Posted on May 02, 2014 by Anne Milneck | 0 comments

Churros originated in Spain, hence the name: Spanish Donut. This treat is a fried pastry made from basic Pate a Choux dough. This is the same dough used to make cream puffs and profiteroles. Those are lots of fancy words for a very simple dough. After frying, roll these in cinnamon sugar and dip in chocolate. Fun to make. Even better to eat!

Ingredients for the Churro Dough (Pate a Choux):

8 Tbl Butter

1 Cup water

Pinch Salt

1 Cup all-purpose flour

4 Eggs

Pecan Oil or Peanut Oil for frying

You'll also need 1/2 cup Sugar and 1 Tbl Ceylon Cinnamon for rolling the finished Churros.

Directions for the Churro Dough (Pate a Choux):

Heat a saucepan over medium high heat and add the butter, water and salt. Bring to a boil then turn off heat. Add the flour all at once. With a wooden spoon (and elbow grease), stir until a ball forms.  Then beat in the eggs one at a time. You can use an electric mixer at this point. Place the dough in a pastry bag with a large star tip. Or use a zip top freezer bag. Cut a hole in the corner of the bag and push the pastry tip through. Then load the bag with the dough. If you don't have a star tip, you can simply cut a hole when you're ready to pipe the dough, but the churros won't have the distinctive ribbed appearance. But they will taste the same!

Chill the dough. It can be refrigerated at this point for up to two days.

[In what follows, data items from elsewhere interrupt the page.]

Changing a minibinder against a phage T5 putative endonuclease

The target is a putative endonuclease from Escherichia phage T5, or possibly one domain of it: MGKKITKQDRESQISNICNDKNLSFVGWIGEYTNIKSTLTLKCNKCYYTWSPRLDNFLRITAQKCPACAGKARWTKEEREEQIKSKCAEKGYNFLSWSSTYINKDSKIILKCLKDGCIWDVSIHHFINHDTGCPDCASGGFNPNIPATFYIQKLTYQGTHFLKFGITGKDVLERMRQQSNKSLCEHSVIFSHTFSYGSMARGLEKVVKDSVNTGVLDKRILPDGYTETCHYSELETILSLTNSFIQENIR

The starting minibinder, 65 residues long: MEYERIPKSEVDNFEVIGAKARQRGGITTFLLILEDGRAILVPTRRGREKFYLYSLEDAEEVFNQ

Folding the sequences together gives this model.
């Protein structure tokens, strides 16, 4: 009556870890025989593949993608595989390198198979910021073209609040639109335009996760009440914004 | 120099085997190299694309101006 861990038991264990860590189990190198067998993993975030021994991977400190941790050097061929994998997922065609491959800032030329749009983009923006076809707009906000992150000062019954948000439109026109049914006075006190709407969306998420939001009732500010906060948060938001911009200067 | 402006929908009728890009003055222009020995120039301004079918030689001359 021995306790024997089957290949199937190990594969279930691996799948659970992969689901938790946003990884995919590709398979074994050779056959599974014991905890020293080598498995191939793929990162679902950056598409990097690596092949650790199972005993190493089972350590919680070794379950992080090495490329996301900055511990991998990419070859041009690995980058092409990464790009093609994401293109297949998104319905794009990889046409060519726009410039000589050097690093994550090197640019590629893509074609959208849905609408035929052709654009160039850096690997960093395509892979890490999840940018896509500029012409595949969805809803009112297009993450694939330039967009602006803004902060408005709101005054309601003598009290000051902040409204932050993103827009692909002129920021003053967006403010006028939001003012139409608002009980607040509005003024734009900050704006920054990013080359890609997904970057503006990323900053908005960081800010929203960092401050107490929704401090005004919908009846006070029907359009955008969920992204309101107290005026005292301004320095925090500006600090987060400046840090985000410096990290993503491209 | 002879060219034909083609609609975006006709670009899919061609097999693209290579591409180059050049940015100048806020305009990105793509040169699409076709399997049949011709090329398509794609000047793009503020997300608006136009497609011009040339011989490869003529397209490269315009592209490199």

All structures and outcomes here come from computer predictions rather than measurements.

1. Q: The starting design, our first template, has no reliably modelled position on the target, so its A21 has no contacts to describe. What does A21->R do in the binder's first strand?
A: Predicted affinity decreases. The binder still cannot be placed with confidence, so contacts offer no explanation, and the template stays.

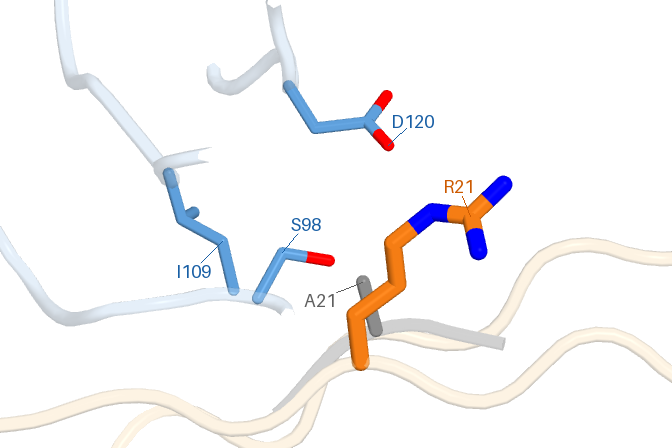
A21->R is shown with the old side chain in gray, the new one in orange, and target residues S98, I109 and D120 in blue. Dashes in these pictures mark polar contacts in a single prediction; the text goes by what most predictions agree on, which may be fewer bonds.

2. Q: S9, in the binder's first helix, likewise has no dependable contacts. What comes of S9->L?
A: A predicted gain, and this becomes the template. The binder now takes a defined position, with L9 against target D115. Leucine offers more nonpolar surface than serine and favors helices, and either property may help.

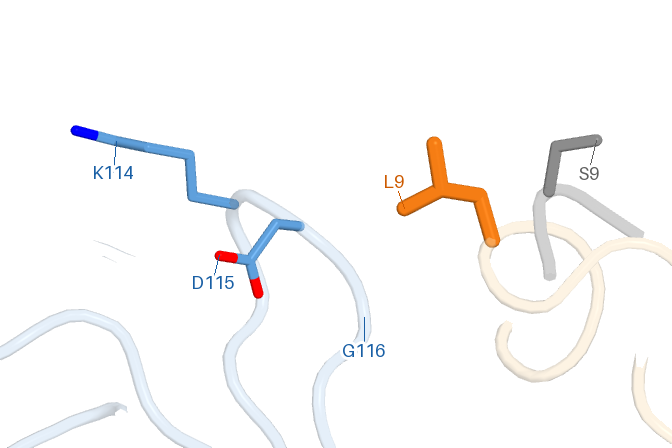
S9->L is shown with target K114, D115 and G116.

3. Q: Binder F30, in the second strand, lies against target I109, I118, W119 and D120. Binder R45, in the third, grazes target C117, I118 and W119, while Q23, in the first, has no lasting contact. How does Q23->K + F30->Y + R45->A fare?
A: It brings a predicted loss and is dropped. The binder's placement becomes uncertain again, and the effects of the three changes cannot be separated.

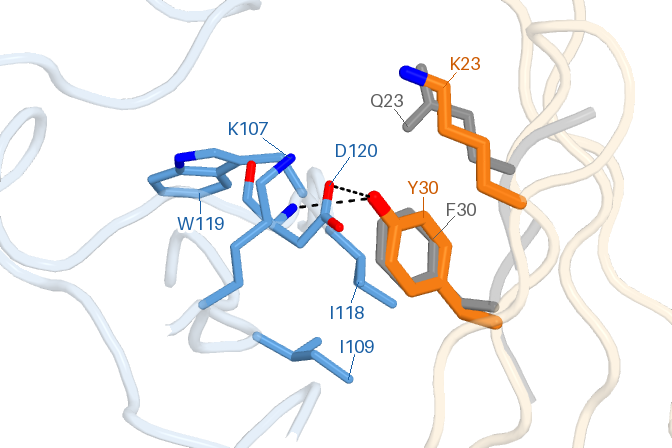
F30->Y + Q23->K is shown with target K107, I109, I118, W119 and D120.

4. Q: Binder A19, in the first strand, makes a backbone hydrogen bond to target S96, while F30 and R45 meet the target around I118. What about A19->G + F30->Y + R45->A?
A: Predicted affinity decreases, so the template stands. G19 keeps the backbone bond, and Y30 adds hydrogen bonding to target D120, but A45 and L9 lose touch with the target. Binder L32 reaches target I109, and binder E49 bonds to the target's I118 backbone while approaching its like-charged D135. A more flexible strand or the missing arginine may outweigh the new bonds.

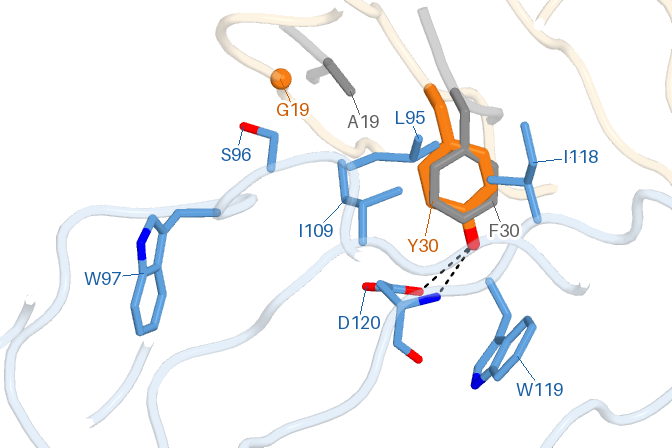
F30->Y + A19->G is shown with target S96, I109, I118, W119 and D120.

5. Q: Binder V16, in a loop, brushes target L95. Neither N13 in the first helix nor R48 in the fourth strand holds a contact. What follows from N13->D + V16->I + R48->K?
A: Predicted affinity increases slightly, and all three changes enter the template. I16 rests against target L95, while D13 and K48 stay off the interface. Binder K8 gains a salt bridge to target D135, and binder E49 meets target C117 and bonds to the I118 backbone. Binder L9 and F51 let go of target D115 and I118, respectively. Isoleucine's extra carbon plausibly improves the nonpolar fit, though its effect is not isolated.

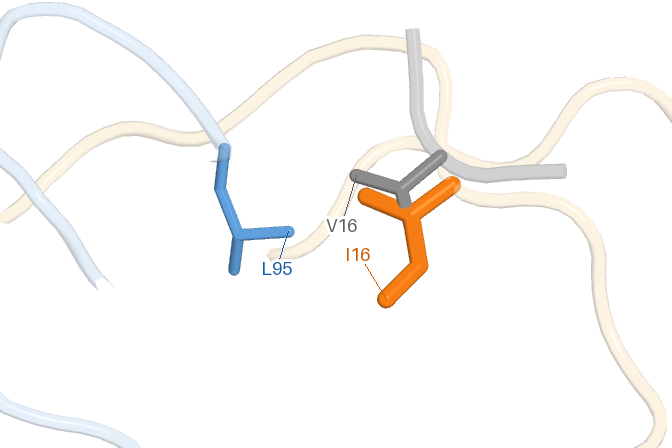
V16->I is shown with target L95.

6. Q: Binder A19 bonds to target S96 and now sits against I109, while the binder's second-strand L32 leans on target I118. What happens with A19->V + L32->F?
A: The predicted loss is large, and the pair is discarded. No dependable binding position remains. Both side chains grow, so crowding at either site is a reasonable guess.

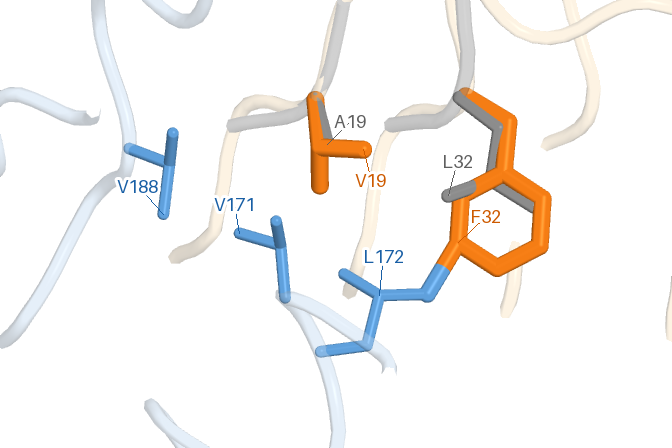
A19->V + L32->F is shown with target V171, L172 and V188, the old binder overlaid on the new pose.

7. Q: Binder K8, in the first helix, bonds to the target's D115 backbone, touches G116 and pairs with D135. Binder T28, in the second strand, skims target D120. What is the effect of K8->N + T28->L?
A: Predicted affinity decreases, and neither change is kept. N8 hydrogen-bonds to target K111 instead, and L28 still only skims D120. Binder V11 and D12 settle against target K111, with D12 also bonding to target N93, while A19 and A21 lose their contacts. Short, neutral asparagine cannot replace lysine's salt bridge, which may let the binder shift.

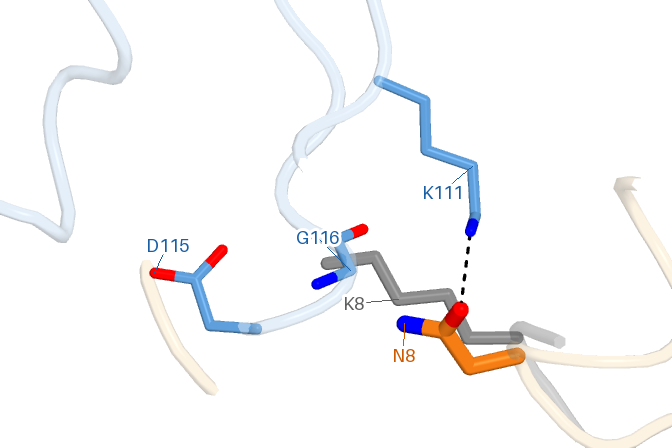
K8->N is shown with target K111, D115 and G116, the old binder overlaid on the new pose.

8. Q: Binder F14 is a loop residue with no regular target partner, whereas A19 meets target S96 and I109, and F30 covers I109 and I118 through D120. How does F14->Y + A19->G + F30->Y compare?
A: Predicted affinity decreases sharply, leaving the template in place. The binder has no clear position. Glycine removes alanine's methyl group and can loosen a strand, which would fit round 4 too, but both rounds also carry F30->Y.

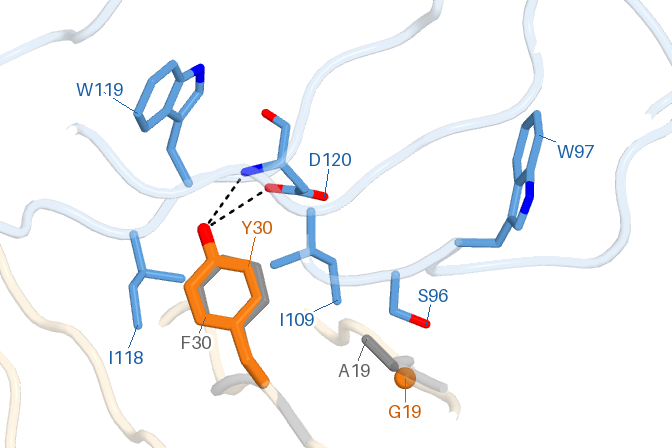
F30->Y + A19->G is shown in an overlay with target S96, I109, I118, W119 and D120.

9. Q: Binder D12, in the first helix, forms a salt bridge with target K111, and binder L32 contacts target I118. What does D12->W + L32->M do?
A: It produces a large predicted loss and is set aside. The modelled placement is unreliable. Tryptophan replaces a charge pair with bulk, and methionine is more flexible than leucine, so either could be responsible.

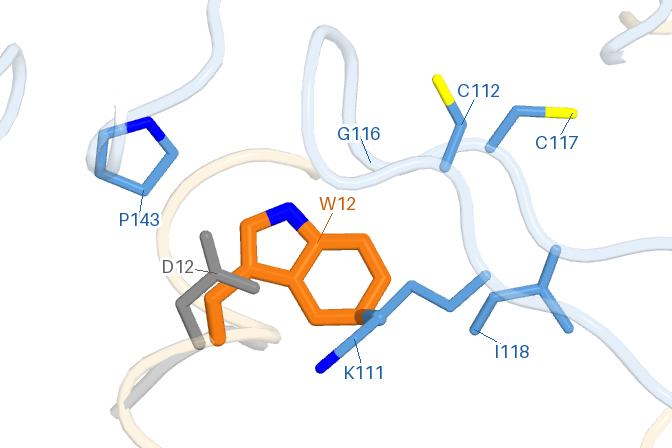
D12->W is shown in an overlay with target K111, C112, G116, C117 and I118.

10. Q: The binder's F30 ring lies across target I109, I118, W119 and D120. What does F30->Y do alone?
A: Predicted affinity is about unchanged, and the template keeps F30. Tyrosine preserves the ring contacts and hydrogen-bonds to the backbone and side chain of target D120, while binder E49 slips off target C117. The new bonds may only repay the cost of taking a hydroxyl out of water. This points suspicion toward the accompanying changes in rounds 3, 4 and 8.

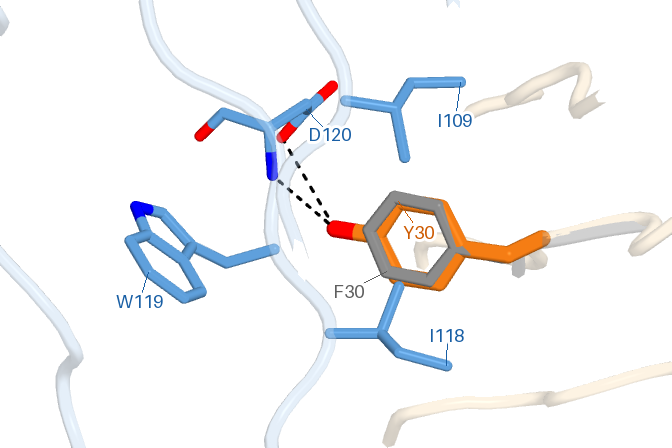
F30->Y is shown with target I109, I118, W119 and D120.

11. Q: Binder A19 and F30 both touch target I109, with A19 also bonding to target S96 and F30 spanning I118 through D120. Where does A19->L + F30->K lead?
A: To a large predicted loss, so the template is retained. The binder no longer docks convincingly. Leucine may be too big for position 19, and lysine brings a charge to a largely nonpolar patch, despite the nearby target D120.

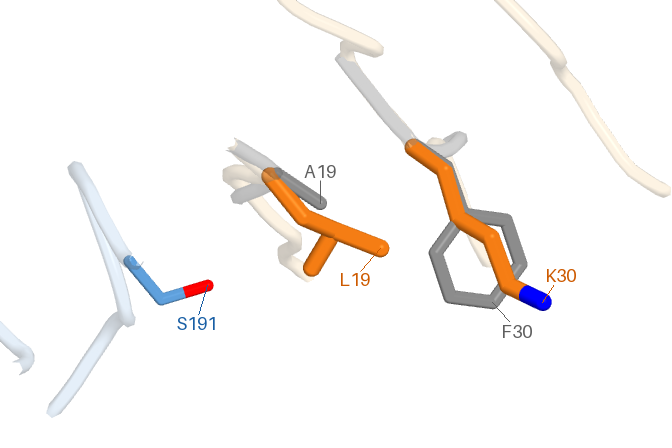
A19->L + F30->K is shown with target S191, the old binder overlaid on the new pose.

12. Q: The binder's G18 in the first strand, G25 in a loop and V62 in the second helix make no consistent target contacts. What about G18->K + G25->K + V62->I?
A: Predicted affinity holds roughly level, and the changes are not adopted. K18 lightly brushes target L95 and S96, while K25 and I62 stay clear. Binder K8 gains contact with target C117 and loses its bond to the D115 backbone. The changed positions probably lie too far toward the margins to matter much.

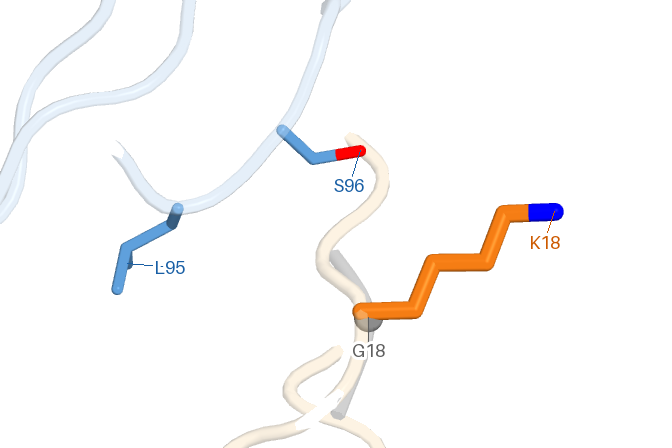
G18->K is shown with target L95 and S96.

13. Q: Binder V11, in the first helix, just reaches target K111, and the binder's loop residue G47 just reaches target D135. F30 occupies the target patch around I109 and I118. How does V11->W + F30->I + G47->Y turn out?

In a heavy duty skillet (preferably cast iron), heat peanut or Pecan Oil to 350-375 degrees. Pipe the dough into long sticks. Fry until deep golden brown turning once. Transfer to a pan lined with paper towels.

While still hot, roll in the combination of Ceylon Cinnamon and Sugar. 

Ingredients for the Chocolate Dipping Sauce:

6 oz Mexican Chocolate* (two disks)

1/2-3/4 Cup Heavy Cream

Directions for the Chocolate Dipping Sauce:

Place the chocolate and 1/2 cup heavy cream in a saucepan over medium heat. Stir as the chocolate melts then use a whisk to combine. Adjust the consistency with more heavy cream if desired.

*Mexican Chocolate is used to make a hot beverage. It's a combination of chocolate, coarse sugar, cinnamon, spices and sometimes nuts. It comes in scored 3 or 6 oz disks or bars that can be broken into "tablets" for making Mexican Hot Chocolate. It's readily available at large grocery stores with a Latin section or at Mexican markets (Tienditas). Some brand names are Ibarra and Abuelita.